Work required: Copy the entries exactly, through the "Predicted complex (target, then" line.

Given records:

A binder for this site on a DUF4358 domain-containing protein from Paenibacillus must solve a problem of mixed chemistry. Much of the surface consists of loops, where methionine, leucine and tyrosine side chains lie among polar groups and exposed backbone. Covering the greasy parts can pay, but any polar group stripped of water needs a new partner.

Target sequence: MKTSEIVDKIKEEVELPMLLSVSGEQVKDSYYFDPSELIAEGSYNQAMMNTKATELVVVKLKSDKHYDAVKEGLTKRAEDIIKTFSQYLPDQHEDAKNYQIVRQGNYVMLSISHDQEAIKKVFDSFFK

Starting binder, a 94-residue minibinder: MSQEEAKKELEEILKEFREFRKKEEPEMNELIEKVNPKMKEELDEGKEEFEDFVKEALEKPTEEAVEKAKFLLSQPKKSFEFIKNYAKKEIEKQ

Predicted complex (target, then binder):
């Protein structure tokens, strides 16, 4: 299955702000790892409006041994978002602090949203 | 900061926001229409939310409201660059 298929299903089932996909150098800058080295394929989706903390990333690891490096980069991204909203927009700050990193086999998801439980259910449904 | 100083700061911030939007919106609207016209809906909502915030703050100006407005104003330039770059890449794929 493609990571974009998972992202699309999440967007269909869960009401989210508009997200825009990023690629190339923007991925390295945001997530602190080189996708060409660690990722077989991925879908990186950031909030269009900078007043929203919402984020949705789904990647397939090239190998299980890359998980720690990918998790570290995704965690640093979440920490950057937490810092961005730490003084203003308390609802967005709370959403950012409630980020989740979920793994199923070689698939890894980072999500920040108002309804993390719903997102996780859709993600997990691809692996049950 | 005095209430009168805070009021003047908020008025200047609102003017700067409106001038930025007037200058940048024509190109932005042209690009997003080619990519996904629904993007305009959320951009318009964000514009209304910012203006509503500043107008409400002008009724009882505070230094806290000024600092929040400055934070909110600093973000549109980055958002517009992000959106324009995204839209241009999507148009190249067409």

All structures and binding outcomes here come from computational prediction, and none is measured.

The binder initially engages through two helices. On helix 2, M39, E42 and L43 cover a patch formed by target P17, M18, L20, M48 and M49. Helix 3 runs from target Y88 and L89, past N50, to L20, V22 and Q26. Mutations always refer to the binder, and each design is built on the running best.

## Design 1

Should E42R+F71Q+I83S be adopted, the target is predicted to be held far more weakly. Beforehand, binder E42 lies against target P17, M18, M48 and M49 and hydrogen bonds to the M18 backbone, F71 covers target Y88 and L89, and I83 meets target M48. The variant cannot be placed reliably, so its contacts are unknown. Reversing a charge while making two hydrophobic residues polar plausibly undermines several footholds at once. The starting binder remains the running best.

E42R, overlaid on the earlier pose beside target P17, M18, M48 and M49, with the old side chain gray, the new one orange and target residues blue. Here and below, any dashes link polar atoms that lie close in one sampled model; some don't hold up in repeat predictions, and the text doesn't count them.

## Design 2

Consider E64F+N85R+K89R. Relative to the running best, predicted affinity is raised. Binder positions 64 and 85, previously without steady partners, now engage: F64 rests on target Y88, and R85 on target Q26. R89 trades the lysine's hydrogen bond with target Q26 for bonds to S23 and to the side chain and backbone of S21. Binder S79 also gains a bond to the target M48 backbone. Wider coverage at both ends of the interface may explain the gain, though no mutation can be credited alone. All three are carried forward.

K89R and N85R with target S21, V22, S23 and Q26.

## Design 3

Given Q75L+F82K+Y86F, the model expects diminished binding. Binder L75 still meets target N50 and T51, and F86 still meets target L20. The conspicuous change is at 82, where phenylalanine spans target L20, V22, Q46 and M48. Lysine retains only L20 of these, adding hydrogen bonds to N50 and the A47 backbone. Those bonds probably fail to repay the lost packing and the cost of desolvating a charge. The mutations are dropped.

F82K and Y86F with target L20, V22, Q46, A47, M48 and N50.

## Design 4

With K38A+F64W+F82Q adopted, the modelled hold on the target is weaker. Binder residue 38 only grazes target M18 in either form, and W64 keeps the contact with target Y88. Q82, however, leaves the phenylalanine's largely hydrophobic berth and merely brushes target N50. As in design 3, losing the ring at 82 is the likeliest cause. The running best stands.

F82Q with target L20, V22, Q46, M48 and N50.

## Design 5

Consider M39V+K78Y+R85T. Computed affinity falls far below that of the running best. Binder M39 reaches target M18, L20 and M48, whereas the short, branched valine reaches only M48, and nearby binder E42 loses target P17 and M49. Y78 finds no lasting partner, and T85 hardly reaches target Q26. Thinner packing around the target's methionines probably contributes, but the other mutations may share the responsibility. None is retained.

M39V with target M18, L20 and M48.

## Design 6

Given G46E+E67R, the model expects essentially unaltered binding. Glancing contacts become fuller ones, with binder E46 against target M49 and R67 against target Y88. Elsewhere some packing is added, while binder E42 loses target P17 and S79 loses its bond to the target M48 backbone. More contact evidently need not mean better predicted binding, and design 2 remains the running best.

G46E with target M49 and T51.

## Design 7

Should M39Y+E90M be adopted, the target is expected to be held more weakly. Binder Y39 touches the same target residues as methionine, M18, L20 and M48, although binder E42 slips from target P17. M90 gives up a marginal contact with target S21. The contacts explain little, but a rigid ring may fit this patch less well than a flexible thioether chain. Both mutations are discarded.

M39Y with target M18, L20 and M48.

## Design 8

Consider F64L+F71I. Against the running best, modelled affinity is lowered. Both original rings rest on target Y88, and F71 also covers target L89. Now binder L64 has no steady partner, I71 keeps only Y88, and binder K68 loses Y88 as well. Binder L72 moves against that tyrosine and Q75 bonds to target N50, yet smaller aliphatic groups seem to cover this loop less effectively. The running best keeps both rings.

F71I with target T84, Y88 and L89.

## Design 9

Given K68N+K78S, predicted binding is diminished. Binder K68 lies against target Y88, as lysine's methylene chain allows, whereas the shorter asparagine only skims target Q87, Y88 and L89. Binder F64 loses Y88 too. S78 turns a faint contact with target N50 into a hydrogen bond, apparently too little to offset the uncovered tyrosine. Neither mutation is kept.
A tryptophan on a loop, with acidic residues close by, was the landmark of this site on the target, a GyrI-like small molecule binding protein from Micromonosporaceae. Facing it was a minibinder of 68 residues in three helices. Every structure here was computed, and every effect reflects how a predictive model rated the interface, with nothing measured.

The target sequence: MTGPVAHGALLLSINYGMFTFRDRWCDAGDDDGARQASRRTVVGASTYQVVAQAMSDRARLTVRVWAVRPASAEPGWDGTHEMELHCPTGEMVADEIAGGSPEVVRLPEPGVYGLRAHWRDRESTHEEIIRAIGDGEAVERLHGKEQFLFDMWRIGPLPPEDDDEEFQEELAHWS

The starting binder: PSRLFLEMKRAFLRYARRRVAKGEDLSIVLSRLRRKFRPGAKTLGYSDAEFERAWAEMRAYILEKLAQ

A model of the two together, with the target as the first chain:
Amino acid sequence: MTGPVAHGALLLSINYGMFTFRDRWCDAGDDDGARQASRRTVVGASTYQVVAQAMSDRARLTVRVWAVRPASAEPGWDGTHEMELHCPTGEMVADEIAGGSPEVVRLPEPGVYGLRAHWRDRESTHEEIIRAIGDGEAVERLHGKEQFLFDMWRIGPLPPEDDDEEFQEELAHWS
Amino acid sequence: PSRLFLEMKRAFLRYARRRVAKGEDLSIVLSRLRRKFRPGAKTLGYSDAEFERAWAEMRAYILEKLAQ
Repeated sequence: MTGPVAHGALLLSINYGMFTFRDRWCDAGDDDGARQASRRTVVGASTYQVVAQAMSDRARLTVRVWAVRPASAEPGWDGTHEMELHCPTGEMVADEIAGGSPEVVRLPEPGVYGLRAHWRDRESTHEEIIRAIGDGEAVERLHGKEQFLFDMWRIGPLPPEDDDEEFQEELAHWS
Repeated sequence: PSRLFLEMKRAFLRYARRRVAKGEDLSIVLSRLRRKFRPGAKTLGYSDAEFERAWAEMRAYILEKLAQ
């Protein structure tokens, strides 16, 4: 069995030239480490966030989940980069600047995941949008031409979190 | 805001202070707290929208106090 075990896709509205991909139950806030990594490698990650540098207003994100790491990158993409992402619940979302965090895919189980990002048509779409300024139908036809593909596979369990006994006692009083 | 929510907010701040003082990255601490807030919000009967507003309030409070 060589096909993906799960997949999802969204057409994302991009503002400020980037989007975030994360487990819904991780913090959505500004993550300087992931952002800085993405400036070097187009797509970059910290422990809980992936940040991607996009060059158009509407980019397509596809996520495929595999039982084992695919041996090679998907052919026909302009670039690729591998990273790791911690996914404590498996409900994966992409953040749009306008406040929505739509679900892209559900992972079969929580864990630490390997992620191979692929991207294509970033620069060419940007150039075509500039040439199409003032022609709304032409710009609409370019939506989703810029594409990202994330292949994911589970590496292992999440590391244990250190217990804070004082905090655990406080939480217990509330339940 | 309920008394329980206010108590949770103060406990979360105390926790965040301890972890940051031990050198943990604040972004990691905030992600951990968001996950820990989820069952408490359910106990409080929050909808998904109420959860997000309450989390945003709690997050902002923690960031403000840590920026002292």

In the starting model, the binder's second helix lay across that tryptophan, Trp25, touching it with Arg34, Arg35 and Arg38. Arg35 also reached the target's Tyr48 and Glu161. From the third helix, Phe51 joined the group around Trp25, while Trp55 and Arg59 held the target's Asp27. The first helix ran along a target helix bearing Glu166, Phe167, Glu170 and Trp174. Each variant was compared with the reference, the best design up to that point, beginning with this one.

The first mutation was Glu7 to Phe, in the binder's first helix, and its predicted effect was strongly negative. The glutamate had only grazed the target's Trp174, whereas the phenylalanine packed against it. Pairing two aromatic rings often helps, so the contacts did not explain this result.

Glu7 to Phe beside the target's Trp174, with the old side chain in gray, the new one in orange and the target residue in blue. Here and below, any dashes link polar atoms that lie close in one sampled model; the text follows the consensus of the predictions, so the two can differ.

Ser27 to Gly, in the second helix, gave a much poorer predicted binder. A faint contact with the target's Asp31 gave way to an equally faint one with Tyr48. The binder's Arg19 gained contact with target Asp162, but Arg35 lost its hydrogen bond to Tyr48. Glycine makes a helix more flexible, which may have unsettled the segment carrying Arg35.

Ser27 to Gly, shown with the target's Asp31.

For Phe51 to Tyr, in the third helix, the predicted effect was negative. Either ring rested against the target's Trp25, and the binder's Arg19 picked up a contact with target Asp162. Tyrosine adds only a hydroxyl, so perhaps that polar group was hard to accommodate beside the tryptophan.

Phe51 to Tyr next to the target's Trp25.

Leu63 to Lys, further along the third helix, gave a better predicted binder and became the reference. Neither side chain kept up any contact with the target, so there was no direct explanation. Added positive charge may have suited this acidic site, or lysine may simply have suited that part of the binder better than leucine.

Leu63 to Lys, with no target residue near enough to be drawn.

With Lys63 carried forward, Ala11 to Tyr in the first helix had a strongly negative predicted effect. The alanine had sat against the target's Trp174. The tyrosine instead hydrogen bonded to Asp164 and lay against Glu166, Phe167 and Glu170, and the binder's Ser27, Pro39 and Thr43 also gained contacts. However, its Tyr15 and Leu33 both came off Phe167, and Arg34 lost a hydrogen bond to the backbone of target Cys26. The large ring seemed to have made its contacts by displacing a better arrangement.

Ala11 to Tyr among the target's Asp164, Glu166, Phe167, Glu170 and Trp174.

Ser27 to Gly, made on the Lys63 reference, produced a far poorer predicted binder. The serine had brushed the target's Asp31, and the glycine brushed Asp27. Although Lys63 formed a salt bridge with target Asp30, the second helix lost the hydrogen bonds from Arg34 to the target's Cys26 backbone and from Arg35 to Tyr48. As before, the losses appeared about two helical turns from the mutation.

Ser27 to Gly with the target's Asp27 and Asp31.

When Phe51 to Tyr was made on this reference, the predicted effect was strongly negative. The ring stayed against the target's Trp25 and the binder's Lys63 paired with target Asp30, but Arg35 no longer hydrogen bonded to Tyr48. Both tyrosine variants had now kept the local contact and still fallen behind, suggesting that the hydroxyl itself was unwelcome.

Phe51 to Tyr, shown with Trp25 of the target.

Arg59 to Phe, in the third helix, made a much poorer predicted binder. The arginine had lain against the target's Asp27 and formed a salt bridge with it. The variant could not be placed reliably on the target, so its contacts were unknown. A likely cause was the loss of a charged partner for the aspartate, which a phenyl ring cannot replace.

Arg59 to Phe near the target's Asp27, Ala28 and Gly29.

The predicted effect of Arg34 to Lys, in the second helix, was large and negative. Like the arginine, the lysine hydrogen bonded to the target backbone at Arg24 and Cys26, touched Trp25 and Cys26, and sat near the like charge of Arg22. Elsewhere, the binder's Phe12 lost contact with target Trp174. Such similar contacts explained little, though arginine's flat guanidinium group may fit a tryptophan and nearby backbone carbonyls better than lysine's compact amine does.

Task answer:
A binder for this site on a DUF4358 domain-containing protein from Paenibacillus must solve a problem of mixed chemistry. Much of the surface consists of loops, where methionine, leucine and tyrosine side chains lie among polar groups and exposed backbone. Covering the greasy parts can pay, but any polar group stripped of water needs a new partner.

Target sequence: MKTSEIVDKIKEEVELPMLLSVSGEQVKDSYYFDPSELIAEGSYNQAMMNTKATELVVVKLKSDKHYDAVKEGLTKRAEDIIKTFSQYLPDQHEDAKNYQIVRQGNYVMLSISHDQEAIKKVFDSFFK

Starting binder, a 94-residue minibinder: MSQEEAKKELEEILKEFREFRKKEEPEMNELIEKVNPKMKEELDEGKEEFEDFVKEALEKPTEEAVEKAKFLLSQPKKSFEFIKNYAKKEIEKQ

Predicted complex (target, then binder):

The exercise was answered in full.